_Your instructions:_
Beginning with the line that contains "1. Given T50R/Y100S, the" and ending with the line that contains "T50R is shown", reproduce the lines of the entries below exactly, omitting pictures.

_Dataset extract:_
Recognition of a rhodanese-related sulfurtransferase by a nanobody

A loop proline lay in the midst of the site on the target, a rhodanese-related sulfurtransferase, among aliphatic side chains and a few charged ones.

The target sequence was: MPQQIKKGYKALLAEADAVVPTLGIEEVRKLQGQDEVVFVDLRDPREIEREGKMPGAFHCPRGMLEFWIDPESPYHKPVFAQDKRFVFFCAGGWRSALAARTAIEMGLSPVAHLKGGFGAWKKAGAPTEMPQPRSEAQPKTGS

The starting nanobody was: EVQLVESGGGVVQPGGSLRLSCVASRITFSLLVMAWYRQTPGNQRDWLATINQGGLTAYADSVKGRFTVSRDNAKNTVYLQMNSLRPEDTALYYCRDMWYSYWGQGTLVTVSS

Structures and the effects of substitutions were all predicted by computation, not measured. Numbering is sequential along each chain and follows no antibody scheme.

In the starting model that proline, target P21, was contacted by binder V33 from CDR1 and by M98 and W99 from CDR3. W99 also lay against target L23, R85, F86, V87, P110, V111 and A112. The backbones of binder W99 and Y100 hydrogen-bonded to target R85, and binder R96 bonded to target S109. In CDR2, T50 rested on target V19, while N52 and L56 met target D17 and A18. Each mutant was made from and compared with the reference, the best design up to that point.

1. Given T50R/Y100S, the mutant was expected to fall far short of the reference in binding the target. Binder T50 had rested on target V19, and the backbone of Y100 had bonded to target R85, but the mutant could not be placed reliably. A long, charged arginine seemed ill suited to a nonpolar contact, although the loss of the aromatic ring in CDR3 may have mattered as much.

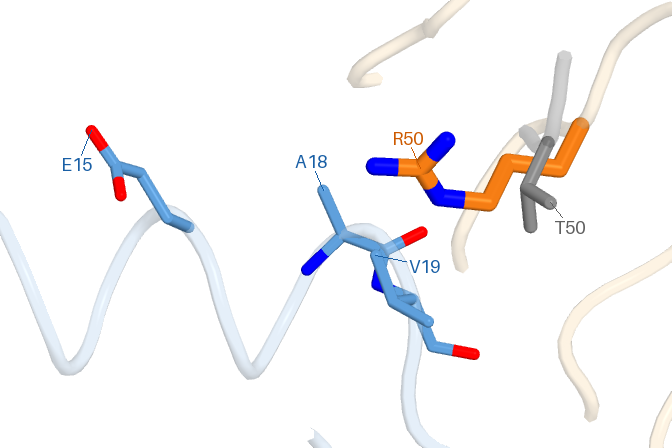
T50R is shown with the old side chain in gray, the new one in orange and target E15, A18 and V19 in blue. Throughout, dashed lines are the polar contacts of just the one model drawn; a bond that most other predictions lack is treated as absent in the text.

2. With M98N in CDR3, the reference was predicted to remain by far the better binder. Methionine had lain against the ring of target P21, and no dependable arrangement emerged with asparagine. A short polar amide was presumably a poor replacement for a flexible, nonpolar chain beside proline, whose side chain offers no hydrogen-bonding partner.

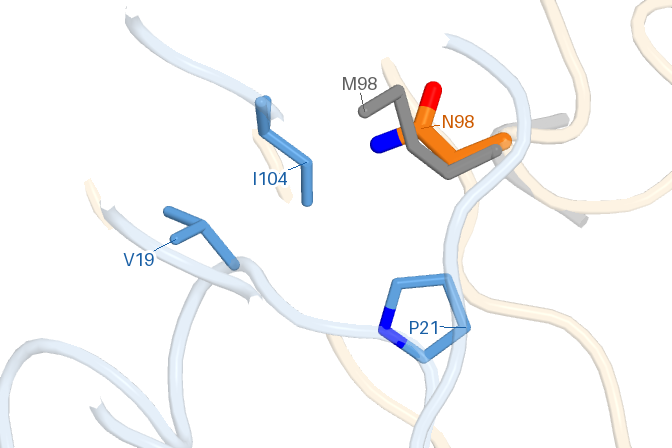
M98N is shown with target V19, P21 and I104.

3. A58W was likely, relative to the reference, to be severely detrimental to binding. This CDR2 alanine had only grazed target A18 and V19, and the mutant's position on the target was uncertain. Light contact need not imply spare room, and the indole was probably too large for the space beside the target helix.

_Solution for this exercise:_
1. Given T50R/Y100S, the mutant was expected to fall far short of the reference in binding the target. Binder T50 had rested on target V19, and the backbone of Y100 had bonded to target R85, but the mutant could not be placed reliably. A long, charged arginine seemed ill suited to a nonpolar contact, although the loss of the aromatic ring in CDR3 may have mattered as much.

T50R is shown with the old side chain in gray, the new one in orange and target E15, A18 and V19 in blue. Throughout, dashed lines are the polar contacts of just the one model drawn; a bond that most other predictions lack is treated as absent in the text.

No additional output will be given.